Thank you for your quick response, both files belong to the same reference genome.
Could you please explain what does reference name mean;
Do you mean both files should have same name like ( genome.fna and genome.gtf) ?
No, not the file names, the sequence/contig names.
Click on Preview (eye) icon of the reference genome (FASTA) file. Check the sequence name in the first line after ‘>’. Most tools consider a text string before the first space character as a name, and the rest is a comment.
Click on Preview icon of the gene annotation file (GTF). Check the name in the first column (seqname). Sometimes the annotation file has a header. Header lines start with #. Ignore the header lines.
Both files should have identical sequence name.
This is assuming the assembly contain a single sequence. If you click on name of FASTA file, Galaxy shows number of sequences present in the file. Some assemblies may have more than one.

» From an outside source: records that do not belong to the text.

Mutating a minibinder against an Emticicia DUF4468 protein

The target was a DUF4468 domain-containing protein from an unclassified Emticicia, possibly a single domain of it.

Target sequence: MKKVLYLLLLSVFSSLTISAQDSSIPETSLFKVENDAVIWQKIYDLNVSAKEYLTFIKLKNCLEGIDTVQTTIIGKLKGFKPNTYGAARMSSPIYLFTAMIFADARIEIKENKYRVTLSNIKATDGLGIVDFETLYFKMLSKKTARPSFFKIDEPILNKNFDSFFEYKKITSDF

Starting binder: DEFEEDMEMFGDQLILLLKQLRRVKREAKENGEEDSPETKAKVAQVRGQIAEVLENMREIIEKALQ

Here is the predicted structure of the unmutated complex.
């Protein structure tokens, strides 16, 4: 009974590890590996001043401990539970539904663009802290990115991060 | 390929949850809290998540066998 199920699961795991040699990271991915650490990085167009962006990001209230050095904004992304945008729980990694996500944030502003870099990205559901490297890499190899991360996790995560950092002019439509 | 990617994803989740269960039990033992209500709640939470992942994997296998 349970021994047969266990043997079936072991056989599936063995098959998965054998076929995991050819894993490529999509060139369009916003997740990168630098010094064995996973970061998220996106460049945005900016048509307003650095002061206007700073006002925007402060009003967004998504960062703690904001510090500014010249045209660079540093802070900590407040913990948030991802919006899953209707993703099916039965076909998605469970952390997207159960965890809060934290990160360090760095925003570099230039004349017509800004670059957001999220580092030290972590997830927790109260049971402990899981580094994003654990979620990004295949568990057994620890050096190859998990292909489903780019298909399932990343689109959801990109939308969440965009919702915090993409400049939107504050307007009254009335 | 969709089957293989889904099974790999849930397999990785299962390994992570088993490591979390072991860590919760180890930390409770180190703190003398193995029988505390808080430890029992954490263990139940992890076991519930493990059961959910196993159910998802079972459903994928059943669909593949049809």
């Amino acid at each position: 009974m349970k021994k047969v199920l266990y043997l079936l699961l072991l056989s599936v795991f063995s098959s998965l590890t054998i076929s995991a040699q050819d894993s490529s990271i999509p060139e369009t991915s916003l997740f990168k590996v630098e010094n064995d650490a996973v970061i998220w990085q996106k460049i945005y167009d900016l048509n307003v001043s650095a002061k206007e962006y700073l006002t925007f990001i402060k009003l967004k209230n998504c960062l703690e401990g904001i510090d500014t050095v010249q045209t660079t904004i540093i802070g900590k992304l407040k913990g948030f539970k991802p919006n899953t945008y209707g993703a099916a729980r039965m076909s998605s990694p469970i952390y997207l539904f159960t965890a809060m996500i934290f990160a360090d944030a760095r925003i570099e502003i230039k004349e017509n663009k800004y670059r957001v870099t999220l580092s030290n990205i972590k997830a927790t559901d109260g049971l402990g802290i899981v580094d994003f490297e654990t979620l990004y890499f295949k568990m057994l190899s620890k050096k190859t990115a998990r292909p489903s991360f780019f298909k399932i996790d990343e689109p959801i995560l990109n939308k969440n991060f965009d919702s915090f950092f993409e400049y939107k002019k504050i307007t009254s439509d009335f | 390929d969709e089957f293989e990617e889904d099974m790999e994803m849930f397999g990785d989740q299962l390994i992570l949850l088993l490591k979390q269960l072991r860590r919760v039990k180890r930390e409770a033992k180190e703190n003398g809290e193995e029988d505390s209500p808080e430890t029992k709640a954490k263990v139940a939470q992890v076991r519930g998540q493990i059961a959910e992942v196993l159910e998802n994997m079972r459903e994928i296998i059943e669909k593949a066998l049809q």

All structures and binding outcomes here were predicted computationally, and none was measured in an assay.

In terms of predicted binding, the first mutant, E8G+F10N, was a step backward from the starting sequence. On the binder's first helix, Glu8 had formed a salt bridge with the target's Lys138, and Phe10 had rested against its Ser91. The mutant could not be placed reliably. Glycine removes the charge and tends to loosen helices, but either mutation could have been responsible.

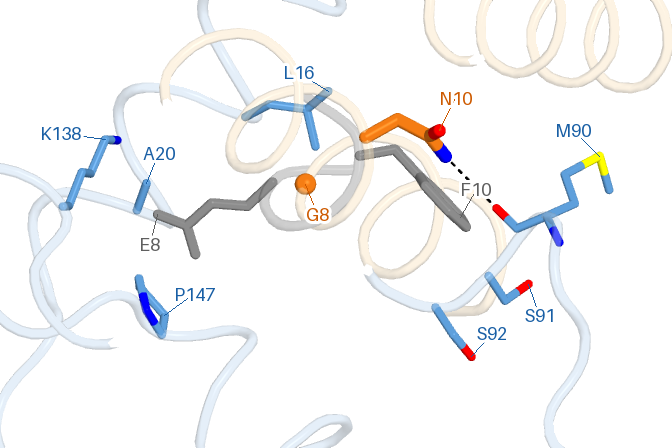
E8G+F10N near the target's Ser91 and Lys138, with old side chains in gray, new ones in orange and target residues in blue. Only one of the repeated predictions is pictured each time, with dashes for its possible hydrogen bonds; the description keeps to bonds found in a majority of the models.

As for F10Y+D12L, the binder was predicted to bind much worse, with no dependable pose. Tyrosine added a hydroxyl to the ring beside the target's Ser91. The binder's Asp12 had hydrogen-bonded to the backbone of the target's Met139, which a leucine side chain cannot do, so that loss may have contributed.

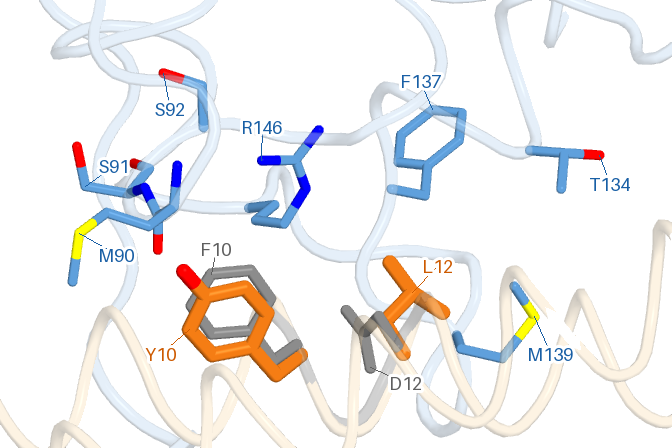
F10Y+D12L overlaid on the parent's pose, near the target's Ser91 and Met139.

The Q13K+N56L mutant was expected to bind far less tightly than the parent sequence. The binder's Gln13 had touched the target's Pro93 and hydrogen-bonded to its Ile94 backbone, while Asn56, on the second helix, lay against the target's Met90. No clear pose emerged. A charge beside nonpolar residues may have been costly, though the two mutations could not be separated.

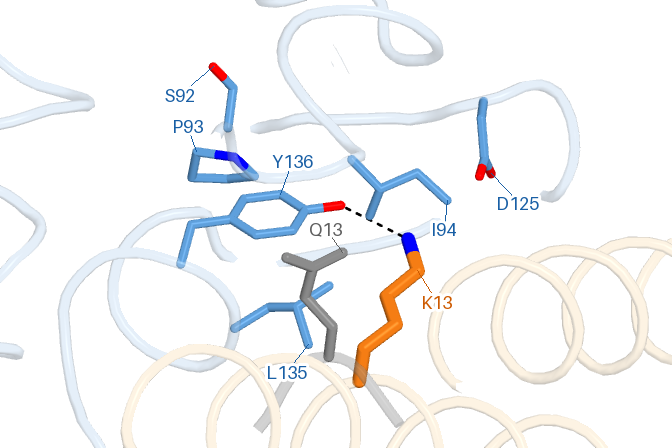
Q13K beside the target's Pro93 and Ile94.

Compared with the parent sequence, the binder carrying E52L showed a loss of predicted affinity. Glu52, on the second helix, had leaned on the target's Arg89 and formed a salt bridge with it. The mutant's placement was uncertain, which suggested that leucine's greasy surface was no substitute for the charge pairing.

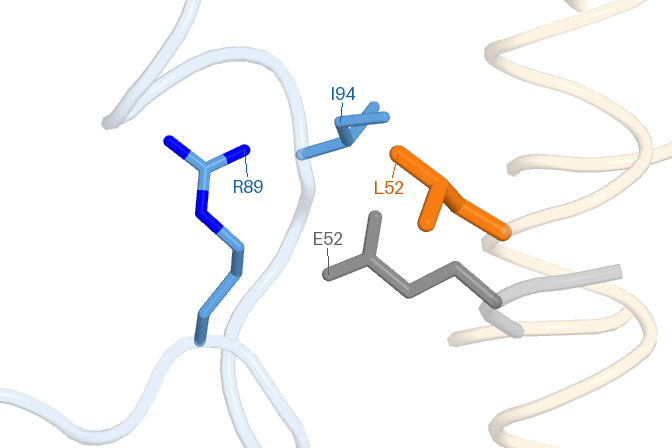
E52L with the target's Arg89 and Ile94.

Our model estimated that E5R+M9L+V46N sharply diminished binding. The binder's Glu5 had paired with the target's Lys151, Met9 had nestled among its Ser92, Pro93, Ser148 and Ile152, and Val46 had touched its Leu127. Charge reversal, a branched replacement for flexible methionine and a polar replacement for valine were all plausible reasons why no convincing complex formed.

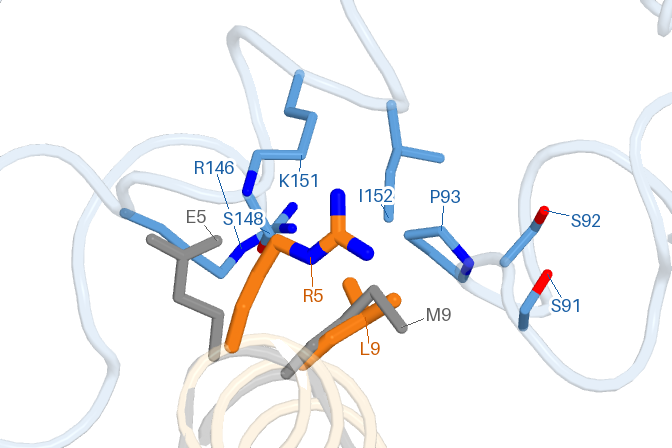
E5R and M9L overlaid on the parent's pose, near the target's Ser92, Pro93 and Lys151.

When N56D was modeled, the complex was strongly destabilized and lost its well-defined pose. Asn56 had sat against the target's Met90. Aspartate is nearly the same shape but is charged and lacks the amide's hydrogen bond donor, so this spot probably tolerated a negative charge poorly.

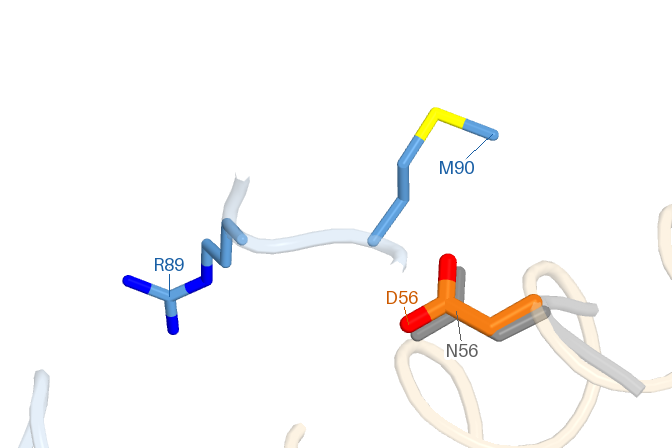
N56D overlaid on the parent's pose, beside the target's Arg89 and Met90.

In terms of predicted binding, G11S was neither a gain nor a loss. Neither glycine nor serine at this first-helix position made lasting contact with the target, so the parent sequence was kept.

If it is the case, filter the genome assembly (FASTA) file using something like ^> (select lines staring with ‘>’) and check that the annotation file uses the same sequence names.
Alternatively, you can compare sequence names in the BAM file (SQ line(s)) and the gene annotation file. I assumed you use reference genome from history, hence mentioned FASTA file.

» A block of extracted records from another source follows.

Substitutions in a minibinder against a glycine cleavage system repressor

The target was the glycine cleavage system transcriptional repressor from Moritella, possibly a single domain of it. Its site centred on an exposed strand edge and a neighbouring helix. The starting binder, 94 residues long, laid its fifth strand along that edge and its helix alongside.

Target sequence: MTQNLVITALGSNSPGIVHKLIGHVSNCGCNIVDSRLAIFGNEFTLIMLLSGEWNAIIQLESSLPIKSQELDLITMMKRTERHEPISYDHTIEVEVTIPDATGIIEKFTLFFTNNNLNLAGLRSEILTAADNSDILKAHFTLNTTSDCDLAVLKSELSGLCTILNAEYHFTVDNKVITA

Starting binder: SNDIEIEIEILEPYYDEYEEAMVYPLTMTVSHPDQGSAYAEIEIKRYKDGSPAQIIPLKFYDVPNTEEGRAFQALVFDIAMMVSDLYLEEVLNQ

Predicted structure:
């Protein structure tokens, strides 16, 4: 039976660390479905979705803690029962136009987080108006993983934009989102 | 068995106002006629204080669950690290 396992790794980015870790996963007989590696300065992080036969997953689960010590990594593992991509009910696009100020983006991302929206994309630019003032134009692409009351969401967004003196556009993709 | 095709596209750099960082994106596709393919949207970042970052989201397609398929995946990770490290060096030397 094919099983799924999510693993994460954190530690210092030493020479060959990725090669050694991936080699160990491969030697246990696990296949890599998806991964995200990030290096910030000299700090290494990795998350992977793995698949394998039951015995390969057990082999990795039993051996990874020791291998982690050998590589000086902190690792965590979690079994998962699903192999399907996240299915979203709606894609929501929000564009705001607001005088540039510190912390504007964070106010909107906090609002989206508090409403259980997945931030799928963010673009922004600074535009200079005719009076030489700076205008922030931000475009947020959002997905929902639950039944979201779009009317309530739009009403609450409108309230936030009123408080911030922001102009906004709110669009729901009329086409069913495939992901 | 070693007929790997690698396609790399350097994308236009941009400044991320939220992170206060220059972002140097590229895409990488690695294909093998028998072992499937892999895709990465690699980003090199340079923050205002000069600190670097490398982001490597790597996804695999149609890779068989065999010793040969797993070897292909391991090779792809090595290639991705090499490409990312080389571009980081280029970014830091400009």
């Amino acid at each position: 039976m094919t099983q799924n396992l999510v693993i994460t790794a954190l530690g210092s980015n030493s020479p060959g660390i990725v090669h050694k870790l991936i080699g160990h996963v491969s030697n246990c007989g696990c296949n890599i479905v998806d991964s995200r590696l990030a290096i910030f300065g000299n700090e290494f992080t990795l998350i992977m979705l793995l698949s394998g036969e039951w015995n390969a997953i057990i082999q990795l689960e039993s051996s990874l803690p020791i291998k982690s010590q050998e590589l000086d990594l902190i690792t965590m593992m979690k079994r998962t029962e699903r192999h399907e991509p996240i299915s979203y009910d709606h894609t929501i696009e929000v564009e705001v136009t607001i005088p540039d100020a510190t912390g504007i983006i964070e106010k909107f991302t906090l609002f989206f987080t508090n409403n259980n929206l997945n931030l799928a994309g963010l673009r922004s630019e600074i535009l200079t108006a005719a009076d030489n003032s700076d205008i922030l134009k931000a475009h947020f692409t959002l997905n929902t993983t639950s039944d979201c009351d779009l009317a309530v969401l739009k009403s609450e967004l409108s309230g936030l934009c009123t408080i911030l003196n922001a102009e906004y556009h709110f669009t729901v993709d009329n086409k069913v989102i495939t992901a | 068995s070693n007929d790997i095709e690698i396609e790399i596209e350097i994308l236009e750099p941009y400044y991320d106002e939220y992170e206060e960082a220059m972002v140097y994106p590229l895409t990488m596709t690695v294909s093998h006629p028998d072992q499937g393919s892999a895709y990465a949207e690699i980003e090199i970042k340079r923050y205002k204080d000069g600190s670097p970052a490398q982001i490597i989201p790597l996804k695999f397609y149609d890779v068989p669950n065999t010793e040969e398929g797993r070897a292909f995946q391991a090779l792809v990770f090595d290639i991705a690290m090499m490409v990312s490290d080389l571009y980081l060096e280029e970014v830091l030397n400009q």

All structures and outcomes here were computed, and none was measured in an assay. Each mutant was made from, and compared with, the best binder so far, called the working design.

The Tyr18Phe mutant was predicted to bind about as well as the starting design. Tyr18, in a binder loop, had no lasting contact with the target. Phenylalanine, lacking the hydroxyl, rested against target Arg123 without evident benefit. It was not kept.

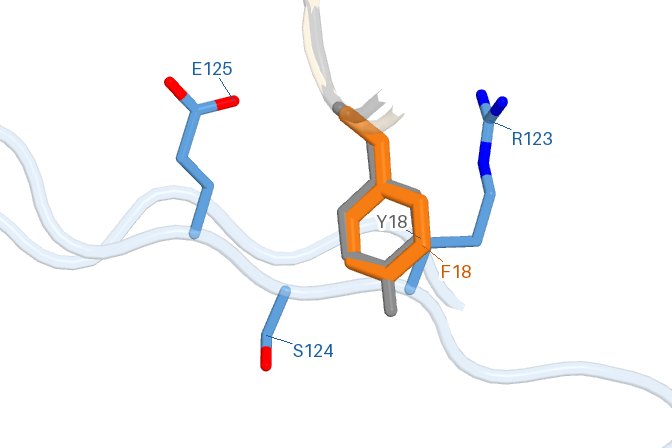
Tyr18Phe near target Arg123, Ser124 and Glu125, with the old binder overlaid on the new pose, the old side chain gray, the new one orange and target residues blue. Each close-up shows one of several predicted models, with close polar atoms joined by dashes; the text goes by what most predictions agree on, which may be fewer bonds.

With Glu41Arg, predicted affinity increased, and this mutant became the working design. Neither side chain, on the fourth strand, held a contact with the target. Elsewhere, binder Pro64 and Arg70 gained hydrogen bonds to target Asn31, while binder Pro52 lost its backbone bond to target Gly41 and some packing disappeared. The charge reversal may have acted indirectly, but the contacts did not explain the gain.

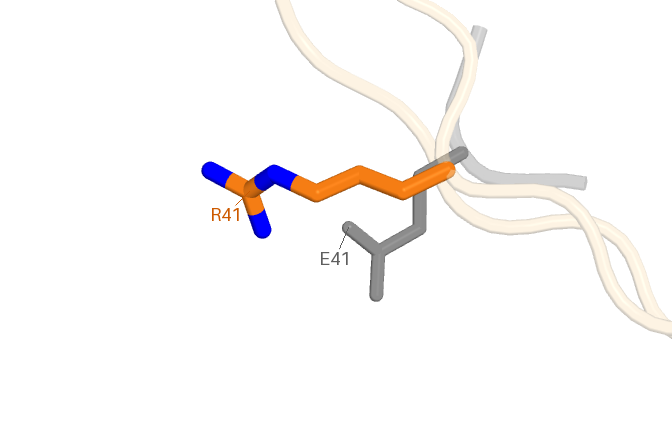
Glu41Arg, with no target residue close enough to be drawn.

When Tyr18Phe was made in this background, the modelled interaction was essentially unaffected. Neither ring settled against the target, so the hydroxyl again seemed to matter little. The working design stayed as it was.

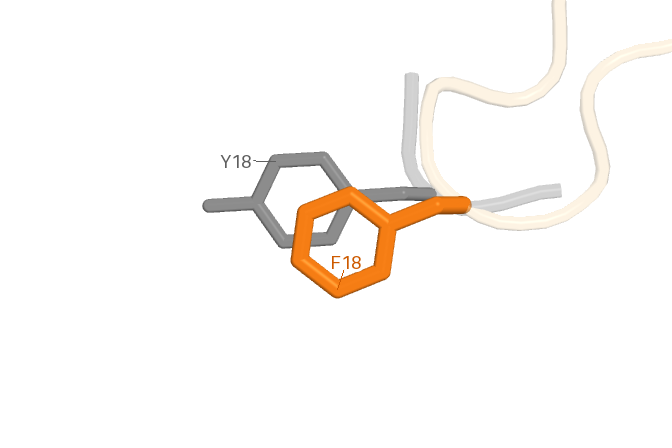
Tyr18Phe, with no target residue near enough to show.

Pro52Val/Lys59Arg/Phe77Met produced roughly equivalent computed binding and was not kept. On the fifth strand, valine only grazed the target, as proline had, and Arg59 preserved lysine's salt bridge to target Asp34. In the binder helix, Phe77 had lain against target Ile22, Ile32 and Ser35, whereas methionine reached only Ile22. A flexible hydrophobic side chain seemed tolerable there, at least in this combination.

I checked the three files (reference genome from history .fna), bam, and GTF.
- fna.file has several sequence/names such as (> NZ_JAFJXZ010000001.1, >NZ_JAFJXZ010000010.1 …etc)
*gtf.file and bam.files has also same several sequence/names (please check the attached screen shots.
Do you think such multiple sequences may affect the alignment, if yes how can we solve it?
So, it is not the reference data.
featureCounts summary indicates majority of reads are mapped outside of the annotated genes. Sometimes RNA-Seq libraries are extremely enriched with rRNA sequences. Run Samtools idxstats on BAM. Do you see reads mapped to all contigs? Do you see a contig with unusually high number of aligned reads, something like >90% of reads?
Both gtf and fan files were downloaded form NCBI. I run samtools stats and idxstats (resultes in attached screen shots).
From the the samtools stats report you can see ( read mapped and paired = 18495100, unmapped =339882).
the reads are mapped to many contigs. This is a good sign.
If you share the history I can have a look. As you got no counts for genes, mismatch between the genome and the gene annotation is the prime suspect.
History sharing: History menu (cog wheel icon at the top right corner of the History panel) > Share or Publish > Create a link and paste in in reply.
If you have many samples, you can copy files for one sample (reference genome, gene annotation, BAM and featureCounts outputs) and share only one sample.
Thanks for the follow up,
I repeated the steps, and this time, I did not use any trimming tools.
Please use this link to access the workflow;
output of featureCounts #14 has counts for 157 genes, so it does count reads against some genes. The small number of genes is an unintended consequence of the gene annotation. Tools such as featureCounts and htseq-count count reads against a feature in 3d column of GTF file and aggregate the results using an attribute from the last column. For example, feature in the 3d column can be ‘exon’, and attribute is ‘gene_id’. The tool counts reads against axons and returns count for a value (gene ID) in ‘gene_id’. Your GTF file does not have ‘exon’ feature for some genes. Filter the GTF file on column 3 using Filter data on any column using simple expressions with c3==‘exon’. You’ll see 157 records. As bacterial genes are not spliced, the featureCounts estimated read counts for genes with available ‘exon’ feature. You can select a feature used by featurCounts for counting in Advanced options. If you set it to CDS, featureCounts returns 5092 lines. With CDS you’ll miss some ncRNAs. Try different features, examine the annotation, and select a feature most appropriate for purpose of your analysis.
You can unshare the history if you don’t have any other questions: History menu > Share or Publish > Unshare it.